The set includes a newly remastered version of the album, a disc of solo acoustic outtakes carrying the same raw emotion, the legendary Electric Nebraska sessions, and a live album and film capturing Springsteen performing the record start to finish in an empty New Jersey theater earlier this year. The live material feels reverent, with beautiful support from former Bob Dylan bandmate Larry Campbell. The remaster reveals that, despite the album’s association with the birth of lo-fi, the sound is richer and more intentional than much of what followed. Listen to the last half minute of “Atlantic City” through headphones and focus on how the acoustic guitars, mandolin, and background vocals fade away layer by layer. It’s a reminder of how much careful craft went into creating such stark beauty.

Unlike his earlier box sets for Darkness on the Edge of Town and The River, this one isn’t about showcasing how many different paths he could have taken. It’s about sharpening the vision. Where Nebraska is known for its unbroken mood, Electric Nebraska jerks between heartland laments and roaring rock songs across its eight tracks. These takes feel like rough sketches more than finished recordings—mostly Springsteen on electric guitar and vocals, Max Weinberg on drums, and Garry Tallant on bass—hinting at an album that could have been more accessible and mainstream in 1982. And yet, this raw version of “Downbound Train,” with its clanging rhythms and unsettling bridge, may be one of the strangest things he ever put to tape.

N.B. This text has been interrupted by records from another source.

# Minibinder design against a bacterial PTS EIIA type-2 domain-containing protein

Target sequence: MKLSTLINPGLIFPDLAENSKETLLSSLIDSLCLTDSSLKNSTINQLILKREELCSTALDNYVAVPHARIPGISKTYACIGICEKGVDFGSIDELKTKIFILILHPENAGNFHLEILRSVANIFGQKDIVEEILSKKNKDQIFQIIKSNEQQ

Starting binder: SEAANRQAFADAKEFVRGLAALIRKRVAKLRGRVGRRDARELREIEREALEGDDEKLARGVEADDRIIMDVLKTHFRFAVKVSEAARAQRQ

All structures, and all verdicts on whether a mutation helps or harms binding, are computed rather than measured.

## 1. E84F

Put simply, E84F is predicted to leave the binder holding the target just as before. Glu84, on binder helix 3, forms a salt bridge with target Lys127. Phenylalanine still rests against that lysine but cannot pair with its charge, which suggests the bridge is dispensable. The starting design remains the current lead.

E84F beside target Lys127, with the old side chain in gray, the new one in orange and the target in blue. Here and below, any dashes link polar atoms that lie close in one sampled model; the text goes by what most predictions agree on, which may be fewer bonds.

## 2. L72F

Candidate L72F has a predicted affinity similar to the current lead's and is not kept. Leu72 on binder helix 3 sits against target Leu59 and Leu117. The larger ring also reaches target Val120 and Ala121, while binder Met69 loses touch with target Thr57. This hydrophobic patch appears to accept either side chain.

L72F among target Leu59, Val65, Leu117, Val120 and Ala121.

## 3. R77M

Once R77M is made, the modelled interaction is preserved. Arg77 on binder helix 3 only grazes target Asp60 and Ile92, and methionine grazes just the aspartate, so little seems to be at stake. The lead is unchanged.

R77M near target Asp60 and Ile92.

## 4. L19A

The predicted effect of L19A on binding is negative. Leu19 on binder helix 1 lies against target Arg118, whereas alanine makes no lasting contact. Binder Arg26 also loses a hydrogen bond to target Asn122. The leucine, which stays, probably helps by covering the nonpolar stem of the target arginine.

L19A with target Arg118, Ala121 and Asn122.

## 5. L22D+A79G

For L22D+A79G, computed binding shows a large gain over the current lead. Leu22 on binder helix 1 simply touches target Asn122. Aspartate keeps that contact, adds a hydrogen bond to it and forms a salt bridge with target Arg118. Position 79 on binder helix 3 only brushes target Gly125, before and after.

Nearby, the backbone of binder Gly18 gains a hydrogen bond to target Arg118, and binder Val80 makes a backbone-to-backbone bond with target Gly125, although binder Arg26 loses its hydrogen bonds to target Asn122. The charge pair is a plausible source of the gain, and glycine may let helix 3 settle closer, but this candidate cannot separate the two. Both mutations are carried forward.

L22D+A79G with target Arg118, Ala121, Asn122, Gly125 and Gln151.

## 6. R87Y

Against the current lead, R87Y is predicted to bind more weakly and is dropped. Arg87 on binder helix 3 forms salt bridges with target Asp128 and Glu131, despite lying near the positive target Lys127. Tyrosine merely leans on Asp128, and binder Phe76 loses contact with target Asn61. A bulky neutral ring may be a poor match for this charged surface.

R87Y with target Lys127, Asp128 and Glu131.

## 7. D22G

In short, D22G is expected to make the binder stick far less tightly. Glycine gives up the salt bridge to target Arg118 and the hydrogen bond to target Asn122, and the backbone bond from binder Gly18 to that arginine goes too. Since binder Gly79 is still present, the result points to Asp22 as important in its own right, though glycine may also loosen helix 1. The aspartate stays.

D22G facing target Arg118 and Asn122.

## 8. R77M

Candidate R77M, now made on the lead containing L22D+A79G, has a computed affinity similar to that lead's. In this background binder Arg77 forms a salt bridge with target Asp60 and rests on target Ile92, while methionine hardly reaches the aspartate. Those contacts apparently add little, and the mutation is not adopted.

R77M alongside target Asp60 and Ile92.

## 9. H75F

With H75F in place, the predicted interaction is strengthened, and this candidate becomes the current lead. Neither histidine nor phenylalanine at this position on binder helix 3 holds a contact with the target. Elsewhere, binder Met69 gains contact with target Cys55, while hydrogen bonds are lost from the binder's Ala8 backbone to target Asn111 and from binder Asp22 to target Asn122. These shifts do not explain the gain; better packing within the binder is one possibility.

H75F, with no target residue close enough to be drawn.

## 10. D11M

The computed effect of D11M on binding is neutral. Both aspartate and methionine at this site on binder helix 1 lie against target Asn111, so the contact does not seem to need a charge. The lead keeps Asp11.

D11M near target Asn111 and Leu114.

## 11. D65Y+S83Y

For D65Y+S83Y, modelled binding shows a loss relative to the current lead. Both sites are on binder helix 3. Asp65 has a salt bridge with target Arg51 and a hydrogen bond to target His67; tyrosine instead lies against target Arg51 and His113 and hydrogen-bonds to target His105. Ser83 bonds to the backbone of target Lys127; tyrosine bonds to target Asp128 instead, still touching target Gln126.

It’s easy to see why Springsteen thought these sessions didn’t work. Versions of “Open All Night” and “Johnny 99,” which on the original album burn with desperate energy, sound here like something a bar band could fall into with a casual count-in and some good-natured rockabilly riffs. On one hand, it highlights how his delivery gives shape and gravity to his songwriting. (Compare the early acoustic “Thunder Road” to its triumphant album version for proof.) On the other hand, slipping into different musical skins was a key part of his process then. He could turn something as playful as “Pink Cadillac” into a moaning, shadowy reflection of itself, as if the character had returned to earth wrecked and hollow, fixated on one thought.

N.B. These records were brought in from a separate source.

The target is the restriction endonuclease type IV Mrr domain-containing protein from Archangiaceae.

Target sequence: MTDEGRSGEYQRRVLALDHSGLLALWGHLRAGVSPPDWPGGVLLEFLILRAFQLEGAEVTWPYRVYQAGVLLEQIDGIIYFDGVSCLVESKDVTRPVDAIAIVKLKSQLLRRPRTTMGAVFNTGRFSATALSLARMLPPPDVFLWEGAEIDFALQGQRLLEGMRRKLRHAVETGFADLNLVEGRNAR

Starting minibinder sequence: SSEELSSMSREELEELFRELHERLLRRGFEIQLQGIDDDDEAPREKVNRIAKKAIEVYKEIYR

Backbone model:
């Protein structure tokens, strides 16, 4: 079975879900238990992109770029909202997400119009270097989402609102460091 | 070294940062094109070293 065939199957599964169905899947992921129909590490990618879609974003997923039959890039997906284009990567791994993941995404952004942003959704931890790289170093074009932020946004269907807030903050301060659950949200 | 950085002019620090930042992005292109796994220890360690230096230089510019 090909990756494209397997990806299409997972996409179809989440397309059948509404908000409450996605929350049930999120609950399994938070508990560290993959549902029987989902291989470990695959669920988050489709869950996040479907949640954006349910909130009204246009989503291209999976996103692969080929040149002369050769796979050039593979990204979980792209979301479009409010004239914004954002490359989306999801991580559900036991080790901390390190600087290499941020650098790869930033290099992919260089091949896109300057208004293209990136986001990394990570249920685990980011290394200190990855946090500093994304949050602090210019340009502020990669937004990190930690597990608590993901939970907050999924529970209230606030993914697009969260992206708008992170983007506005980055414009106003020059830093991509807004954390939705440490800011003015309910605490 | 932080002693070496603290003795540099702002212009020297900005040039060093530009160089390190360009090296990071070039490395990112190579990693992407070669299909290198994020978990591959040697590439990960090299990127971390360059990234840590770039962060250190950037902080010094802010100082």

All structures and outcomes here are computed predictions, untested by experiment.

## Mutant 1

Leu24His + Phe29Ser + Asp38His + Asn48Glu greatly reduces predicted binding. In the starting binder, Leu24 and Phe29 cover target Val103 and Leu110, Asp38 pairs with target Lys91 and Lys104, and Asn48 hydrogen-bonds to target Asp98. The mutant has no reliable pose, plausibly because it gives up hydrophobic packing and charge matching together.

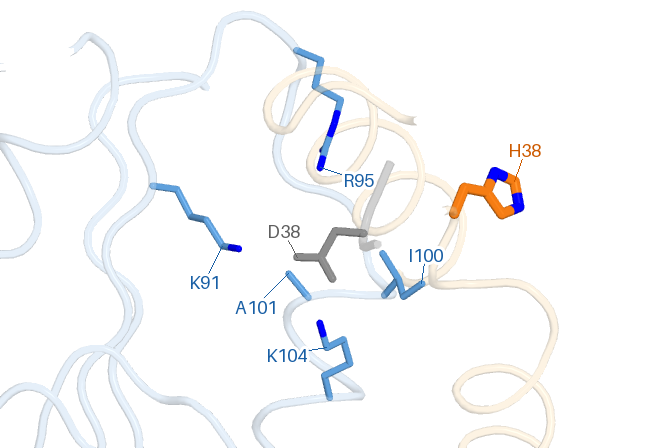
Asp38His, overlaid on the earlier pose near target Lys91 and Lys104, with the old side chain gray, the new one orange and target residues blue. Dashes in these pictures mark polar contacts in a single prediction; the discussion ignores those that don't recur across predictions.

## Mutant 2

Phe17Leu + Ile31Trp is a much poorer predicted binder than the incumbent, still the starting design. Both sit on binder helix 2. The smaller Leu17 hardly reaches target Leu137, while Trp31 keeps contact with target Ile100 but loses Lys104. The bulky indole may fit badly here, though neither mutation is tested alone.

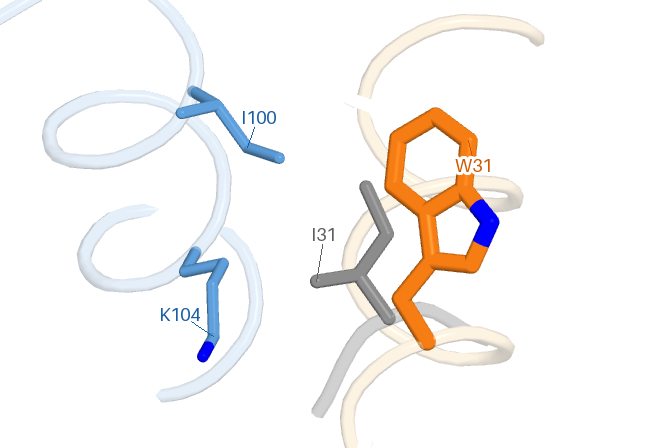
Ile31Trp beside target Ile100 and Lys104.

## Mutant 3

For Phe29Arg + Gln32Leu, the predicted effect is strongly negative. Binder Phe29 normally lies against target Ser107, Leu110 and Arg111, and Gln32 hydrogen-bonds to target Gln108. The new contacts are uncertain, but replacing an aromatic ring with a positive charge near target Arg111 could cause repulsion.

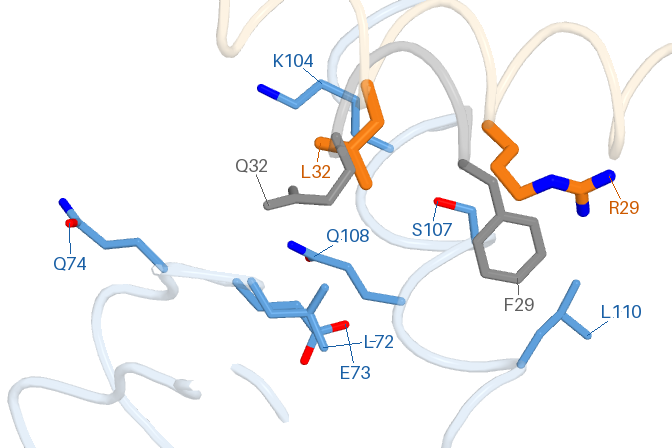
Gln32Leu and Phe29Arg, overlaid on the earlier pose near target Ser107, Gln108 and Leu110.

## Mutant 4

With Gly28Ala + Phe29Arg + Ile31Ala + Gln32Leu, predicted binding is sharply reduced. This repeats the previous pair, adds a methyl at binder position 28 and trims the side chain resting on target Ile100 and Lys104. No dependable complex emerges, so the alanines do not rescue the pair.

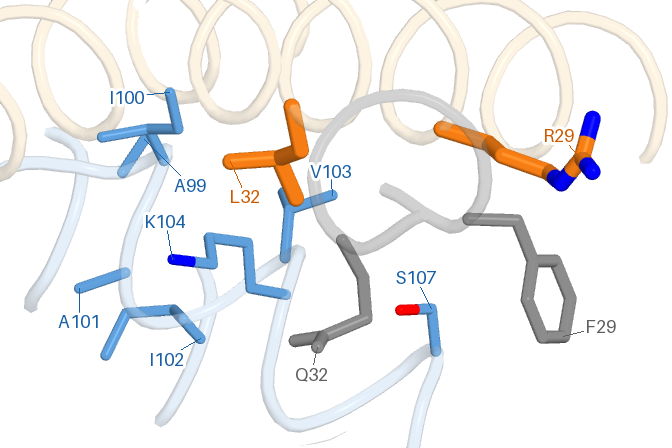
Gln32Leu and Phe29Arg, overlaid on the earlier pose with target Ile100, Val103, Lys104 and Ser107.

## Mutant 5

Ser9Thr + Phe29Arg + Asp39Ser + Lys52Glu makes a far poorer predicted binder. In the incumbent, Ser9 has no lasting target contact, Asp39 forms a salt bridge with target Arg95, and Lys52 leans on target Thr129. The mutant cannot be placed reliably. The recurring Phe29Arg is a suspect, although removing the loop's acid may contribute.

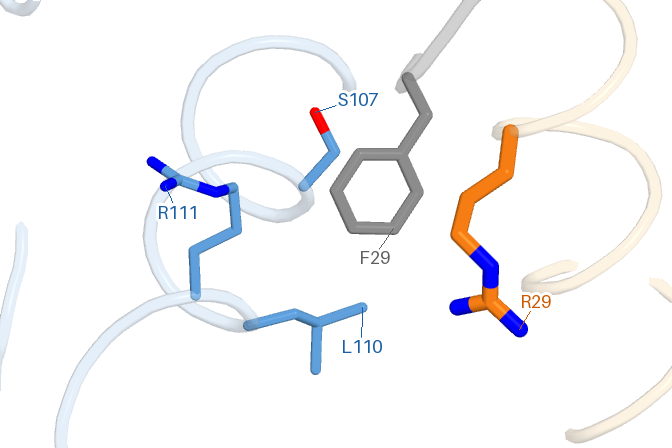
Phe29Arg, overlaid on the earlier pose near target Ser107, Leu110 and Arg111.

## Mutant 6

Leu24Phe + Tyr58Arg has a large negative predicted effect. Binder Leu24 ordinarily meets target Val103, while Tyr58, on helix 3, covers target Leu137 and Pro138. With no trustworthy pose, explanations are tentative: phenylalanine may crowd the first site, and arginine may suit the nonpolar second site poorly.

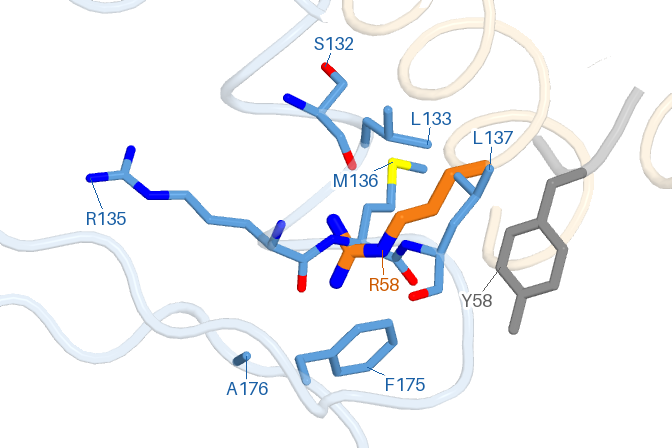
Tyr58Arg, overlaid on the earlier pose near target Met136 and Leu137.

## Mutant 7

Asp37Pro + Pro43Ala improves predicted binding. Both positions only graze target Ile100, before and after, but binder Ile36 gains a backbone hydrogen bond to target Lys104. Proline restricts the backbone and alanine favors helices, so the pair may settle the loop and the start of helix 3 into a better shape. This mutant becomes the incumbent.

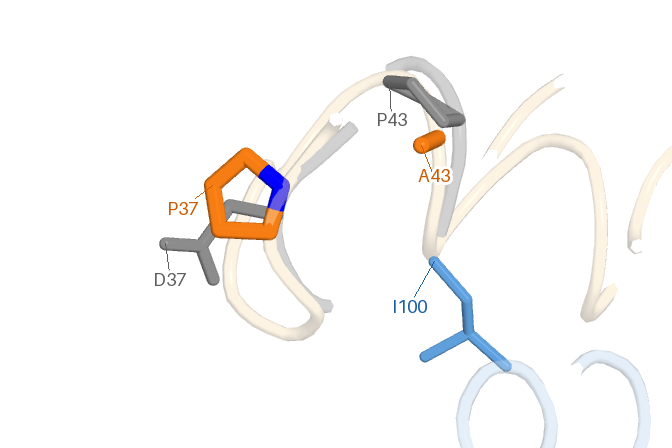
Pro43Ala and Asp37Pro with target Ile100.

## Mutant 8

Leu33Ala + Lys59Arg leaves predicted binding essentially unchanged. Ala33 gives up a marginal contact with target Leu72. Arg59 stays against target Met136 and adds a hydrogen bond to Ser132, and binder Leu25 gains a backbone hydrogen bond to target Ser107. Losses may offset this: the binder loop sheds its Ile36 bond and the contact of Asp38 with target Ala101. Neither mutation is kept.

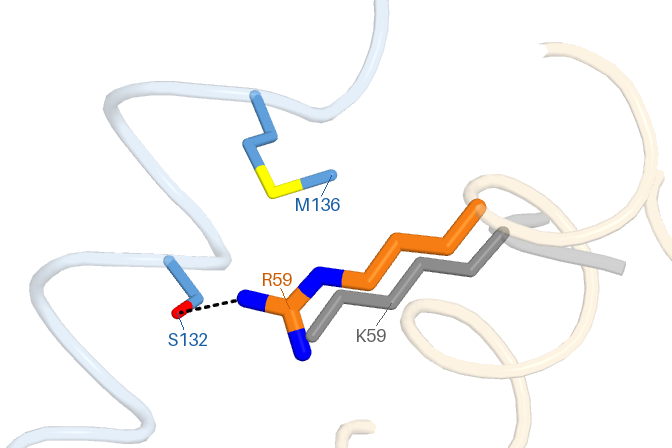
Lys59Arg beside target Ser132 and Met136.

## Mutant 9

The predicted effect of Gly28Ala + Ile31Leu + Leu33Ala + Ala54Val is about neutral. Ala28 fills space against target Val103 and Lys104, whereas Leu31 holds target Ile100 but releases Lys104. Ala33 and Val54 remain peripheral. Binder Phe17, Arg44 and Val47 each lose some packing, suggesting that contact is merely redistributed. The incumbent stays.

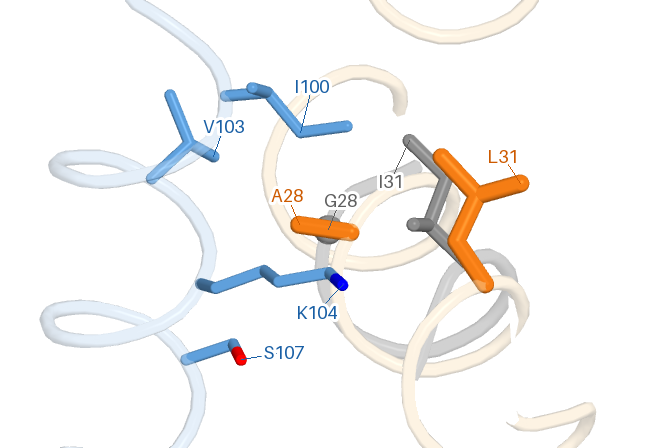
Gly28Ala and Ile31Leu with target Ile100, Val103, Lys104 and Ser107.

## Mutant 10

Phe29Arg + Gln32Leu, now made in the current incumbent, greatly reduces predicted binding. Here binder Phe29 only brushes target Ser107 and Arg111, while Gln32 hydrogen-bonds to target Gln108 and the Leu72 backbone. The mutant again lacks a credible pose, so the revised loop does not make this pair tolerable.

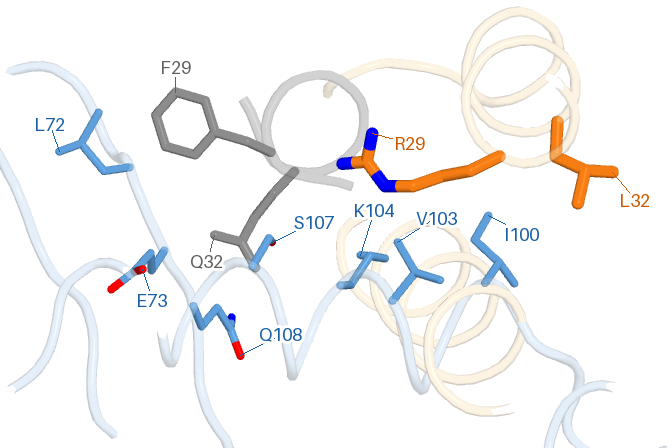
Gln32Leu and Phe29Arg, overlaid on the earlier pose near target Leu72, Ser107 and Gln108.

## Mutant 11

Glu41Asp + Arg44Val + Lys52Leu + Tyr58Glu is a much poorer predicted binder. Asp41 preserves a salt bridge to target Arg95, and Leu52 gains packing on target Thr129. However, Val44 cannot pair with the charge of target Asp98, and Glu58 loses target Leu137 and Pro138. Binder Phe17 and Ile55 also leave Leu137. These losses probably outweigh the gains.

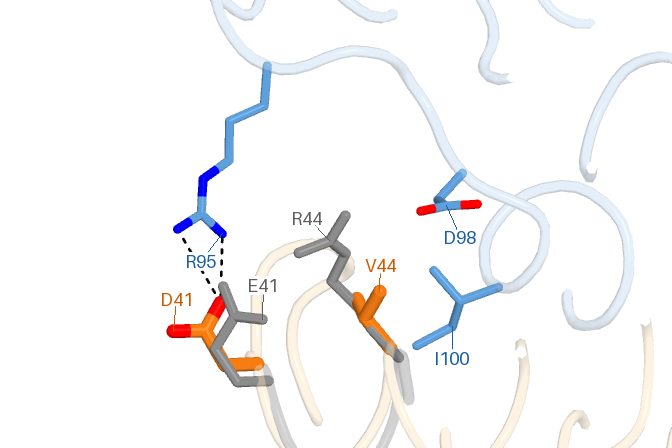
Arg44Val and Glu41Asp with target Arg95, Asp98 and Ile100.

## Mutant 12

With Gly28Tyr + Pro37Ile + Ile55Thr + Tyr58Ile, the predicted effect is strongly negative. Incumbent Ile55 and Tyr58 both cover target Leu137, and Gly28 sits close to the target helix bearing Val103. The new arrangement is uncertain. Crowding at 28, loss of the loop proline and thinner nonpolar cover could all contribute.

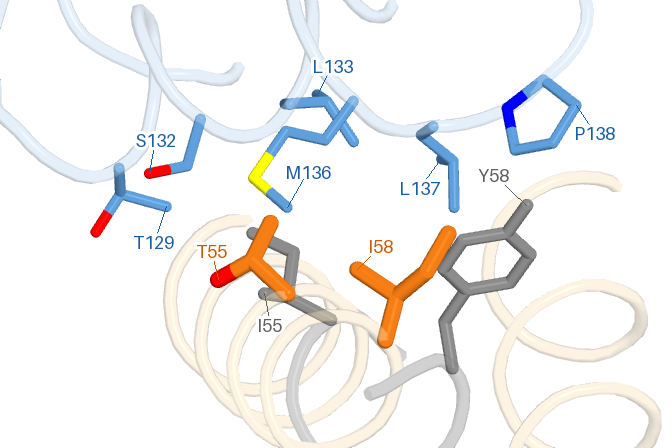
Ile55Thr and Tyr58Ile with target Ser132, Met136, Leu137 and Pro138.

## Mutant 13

For devoted fans, these shifts are what make the box set essential: witnessing how songs like “Working on a Highway” transformed from a chilling ballad called “Child Bride” into a loud, laughing, raucous number. Some of the outtakes, like the quietly devastating country song “Losin’ Kind,” have been passed around unofficially for years. But this set also reveals two entirely unheard songs: “On the Prowl” and “Gun in Every Home.” In the first, he ends with a dizzying repetition of “searching,” drenched in slapback echo that mimics the sound of a live band. In the second, he paints a nightmarish portrait of suburban life and ends with a bare, defeated admission: “I don’t know what to do.”

Within a single song, Springsteen might take the role of a killer hiding in the dark or a runaway on the move, either escaping or facing the question of whether being caught is actually a strange kind of salvation. That’s the point of sitting in the dark: you can’t see the exit. Yet sometimes he caught brief glimpses of where it all might lead. Along with the original demo tape, Springsteen sent a letter to his manager, Jon Landau. He went through each track, detailing the grim subject matter, floating arrangement ideas, and occasionally letting a sliver of optimism shine through.

He scribbled a note next to “Born in the U.S.A.,” which appears here in two early forms: a heavy acoustic blues and a full-band rocker stripped of its later synths, leaving no doubt about how the narrator feels. “Might have potential,” he wrote. That small spark of belief carried him through. He knew these songs would take work, and that truly understanding them would take time. But he also trusted that at the end of each hard-earned day, there would still be magic in the night.